Quis fringilla quis cursus urna sed sed velit nunc metus condimentum. Et pretium nec magna eros id commodo ligula Phasellus Curabitur wisi. Lacus elit lorem ridiculus vitae tempus eget nibh ut risus et.
26 April 2021

PADANG, 26 APRIL 2021 | Fakultas Peternakan UNAND mengadakan kuliah praktsi dengan Lassy Dairy Farm secara virtual sebagai bentuk salah satu implementasi program MBKM. Kegiatan yang berlangsung melalui aplikasi zoom ini dihadiri oleh pimpinan fakultas, dosen pengampu ternak perah,dan mahasiswa peternakan padang dan payakumbuh.

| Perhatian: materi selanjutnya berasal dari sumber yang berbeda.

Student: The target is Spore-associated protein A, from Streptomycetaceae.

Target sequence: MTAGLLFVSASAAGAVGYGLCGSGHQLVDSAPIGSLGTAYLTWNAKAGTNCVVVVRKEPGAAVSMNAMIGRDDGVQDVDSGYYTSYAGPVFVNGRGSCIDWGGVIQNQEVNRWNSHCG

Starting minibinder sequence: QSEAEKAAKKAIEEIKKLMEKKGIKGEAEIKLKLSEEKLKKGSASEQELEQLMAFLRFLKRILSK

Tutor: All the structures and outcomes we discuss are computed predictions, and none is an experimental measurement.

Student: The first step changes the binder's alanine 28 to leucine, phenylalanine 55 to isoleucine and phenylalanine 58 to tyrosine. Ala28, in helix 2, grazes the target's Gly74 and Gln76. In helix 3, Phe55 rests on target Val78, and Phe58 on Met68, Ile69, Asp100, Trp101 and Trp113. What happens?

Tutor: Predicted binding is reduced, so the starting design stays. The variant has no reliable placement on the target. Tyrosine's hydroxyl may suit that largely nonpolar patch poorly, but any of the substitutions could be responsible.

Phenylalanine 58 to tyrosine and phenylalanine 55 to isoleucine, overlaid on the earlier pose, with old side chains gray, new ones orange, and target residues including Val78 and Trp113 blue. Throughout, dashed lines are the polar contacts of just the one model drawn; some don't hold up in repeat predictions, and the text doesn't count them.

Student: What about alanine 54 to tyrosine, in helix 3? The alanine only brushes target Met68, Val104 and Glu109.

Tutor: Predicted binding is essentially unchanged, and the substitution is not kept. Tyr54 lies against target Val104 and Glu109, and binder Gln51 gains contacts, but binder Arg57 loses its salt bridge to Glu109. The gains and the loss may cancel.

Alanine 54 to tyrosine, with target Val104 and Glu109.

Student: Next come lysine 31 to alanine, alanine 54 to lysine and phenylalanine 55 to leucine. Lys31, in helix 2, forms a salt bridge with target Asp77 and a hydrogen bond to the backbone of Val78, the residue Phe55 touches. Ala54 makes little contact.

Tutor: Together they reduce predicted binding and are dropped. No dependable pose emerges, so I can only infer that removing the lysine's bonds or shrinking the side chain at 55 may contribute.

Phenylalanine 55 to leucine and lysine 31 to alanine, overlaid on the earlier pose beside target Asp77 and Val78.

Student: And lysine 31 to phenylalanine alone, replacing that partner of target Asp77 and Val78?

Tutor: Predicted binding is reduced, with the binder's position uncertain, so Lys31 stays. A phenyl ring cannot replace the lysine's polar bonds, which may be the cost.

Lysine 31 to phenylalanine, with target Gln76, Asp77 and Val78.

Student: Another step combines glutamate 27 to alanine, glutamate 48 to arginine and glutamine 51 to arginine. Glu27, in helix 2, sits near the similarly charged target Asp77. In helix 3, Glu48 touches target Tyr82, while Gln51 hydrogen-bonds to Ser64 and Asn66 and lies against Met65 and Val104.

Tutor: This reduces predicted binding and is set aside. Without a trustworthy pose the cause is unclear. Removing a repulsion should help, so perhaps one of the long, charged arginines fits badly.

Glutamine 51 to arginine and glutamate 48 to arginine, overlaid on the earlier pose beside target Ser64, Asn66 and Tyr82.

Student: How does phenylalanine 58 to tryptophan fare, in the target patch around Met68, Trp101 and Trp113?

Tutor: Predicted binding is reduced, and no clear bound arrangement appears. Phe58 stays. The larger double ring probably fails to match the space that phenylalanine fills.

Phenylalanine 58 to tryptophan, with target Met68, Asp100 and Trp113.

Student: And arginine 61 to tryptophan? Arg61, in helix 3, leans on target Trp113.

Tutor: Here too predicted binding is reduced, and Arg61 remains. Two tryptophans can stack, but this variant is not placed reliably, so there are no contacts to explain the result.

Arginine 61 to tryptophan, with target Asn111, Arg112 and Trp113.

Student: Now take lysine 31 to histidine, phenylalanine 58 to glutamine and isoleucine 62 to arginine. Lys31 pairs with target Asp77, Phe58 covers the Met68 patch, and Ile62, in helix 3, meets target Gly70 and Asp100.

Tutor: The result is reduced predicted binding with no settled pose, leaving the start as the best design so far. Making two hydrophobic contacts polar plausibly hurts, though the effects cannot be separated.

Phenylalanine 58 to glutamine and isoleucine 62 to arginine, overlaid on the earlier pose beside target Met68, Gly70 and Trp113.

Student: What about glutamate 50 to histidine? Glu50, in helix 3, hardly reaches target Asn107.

Jalannya acara kegiatan dimoderatori oleh Dr. Hilda Susanty, S.Pt., M.Si. Kegiatan ini menghadirkan Bapak Suhatril, ST., MT. sebagai narasumber sekaligus pemilik Lassy Dairy Farm.

Acara dibuka dengan sambutan dari Dekan Fakultas Peternakan, Dr. Ir. Adrizal, M.Si. Kepada peserta Dekan menyampaikan bahwa kuiah praktisi ilmu ternak ini merupakan salah satu program MBKM yang harapannya mampu meningkatkan pengetahuan dan pengalaman dalam bidang ilmu ternak perah. Selanjutnya Dekan juga menyampai terima kasih atas kesediaan Pak Suhatril sebagai narasumber.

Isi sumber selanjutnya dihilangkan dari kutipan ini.